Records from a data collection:

______________________________

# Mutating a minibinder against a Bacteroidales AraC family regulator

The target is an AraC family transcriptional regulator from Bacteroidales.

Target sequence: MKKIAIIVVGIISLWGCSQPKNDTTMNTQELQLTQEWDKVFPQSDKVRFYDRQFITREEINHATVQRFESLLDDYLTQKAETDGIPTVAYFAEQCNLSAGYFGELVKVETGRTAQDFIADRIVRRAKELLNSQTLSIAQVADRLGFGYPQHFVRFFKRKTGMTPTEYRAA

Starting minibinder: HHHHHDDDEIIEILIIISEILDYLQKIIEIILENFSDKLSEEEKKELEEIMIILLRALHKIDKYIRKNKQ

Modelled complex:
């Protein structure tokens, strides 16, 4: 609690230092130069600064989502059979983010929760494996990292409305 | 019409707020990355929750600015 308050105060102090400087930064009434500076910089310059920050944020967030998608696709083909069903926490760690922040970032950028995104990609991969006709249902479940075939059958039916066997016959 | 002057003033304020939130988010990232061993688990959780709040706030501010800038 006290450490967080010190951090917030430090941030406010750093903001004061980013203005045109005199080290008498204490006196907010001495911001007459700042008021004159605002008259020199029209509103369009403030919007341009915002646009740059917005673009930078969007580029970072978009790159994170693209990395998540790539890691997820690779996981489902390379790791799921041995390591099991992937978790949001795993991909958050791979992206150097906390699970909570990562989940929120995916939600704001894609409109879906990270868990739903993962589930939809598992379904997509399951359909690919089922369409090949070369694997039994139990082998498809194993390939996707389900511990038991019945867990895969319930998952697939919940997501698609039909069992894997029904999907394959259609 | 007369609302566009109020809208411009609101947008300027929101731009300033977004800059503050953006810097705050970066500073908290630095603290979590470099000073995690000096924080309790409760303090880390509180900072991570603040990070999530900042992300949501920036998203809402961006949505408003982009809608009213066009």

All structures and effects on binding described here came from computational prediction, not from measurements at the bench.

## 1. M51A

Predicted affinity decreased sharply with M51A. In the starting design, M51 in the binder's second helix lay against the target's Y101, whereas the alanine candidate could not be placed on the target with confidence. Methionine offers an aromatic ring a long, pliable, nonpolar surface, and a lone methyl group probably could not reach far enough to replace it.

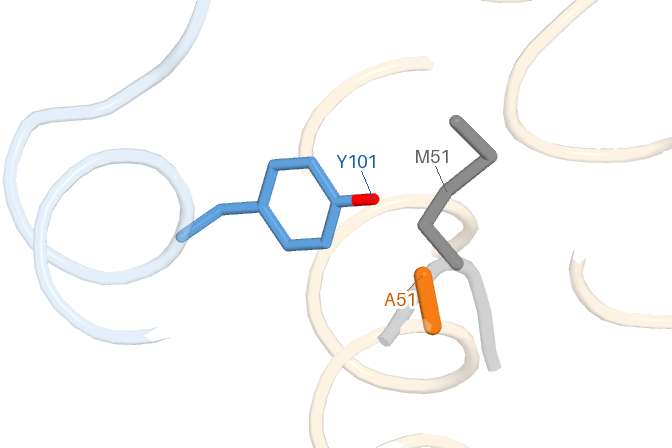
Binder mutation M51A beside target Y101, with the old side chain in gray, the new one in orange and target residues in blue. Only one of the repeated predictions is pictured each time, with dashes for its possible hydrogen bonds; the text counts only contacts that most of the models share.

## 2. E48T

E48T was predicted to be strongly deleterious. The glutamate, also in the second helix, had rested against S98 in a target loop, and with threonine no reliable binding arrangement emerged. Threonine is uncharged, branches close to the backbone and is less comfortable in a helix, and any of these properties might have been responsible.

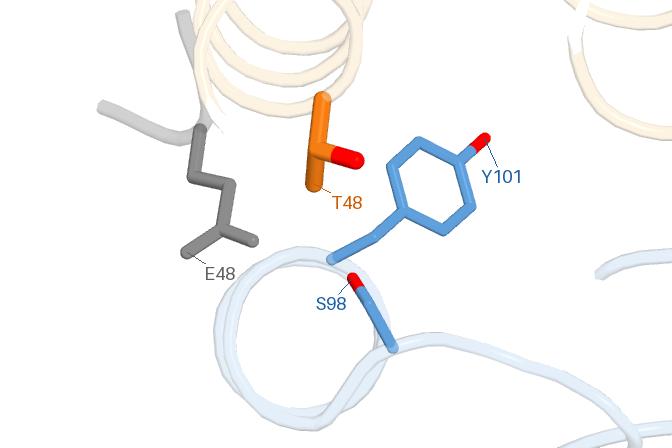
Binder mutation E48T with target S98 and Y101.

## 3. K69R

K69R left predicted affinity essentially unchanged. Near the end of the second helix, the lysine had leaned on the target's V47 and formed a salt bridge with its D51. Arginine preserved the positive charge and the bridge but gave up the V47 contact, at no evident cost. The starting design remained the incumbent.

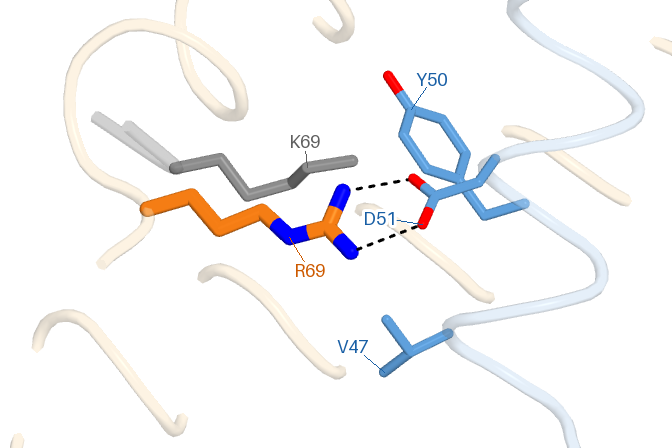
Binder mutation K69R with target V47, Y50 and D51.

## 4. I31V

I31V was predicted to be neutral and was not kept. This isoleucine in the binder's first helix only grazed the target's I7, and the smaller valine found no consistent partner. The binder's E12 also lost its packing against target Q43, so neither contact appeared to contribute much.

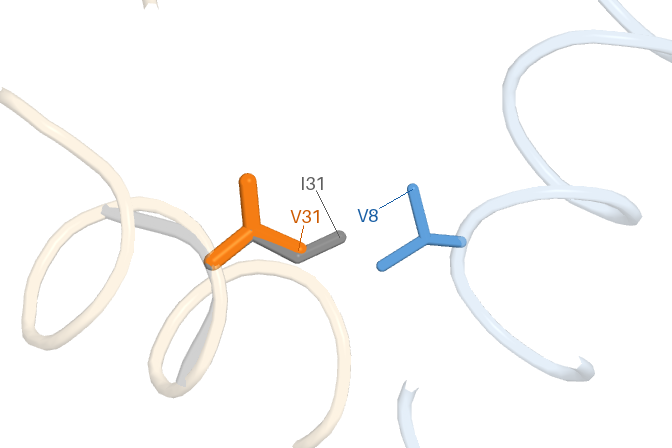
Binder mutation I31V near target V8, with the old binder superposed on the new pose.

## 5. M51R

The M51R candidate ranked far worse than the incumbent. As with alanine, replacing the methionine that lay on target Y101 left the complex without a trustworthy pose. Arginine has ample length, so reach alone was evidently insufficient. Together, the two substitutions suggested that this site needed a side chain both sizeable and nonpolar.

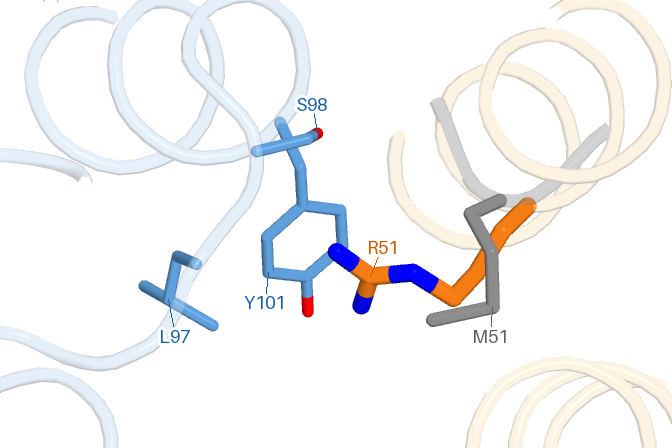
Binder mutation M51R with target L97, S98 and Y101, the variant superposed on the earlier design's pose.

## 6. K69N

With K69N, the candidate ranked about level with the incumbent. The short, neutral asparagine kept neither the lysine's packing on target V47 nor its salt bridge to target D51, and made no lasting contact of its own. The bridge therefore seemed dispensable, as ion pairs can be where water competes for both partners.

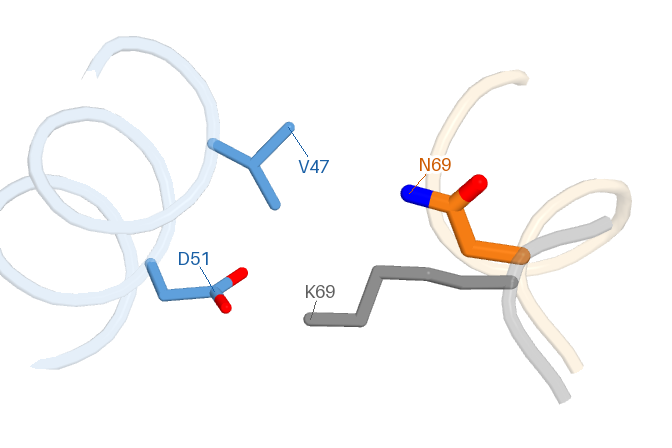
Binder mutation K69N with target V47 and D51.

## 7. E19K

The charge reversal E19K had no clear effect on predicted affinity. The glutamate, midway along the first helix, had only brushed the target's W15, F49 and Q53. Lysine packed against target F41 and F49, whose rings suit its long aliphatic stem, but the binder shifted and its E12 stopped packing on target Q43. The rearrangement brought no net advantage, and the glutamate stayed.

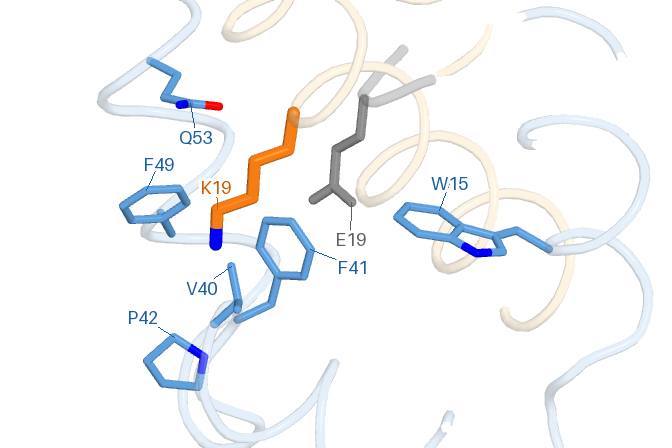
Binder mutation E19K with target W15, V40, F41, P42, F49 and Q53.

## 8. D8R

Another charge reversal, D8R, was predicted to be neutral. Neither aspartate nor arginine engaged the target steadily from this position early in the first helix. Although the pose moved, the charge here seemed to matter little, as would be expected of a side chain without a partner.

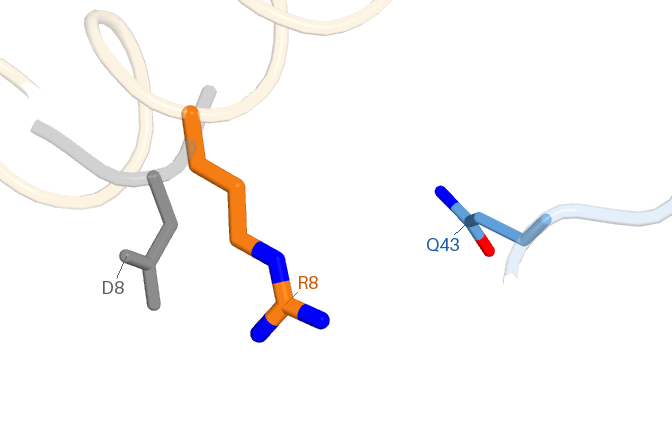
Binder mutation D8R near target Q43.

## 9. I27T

______________________________

# [Description of the task]
Every line in the records above with the string "side" in it should be shown.

# [Answer section]
Binder mutation M51A beside target Y101, with the old side chain in gray, the new one in orange and target residues in blue. Only one of the repeated predictions is pictured each time, with dashes for its possible hydrogen bonds; the text counts only contacts that most of the models share.
The M51R candidate ranked far worse than the incumbent. As with alanine, replacing the methionine that lay on target Y101 left the complex without a trustworthy pose. Arginine has ample length, so reach alone was evidently insufficient. Together, the two substitutions suggested that this site needed a side chain both sizeable and nonpolar.
Another charge reversal, D8R, was predicted to be neutral. Neither aspartate nor arginine engaged the target steadily from this position early in the first helix. Although the pose moved, the charge here seemed to matter little, as would be expected of a side chain without a partner.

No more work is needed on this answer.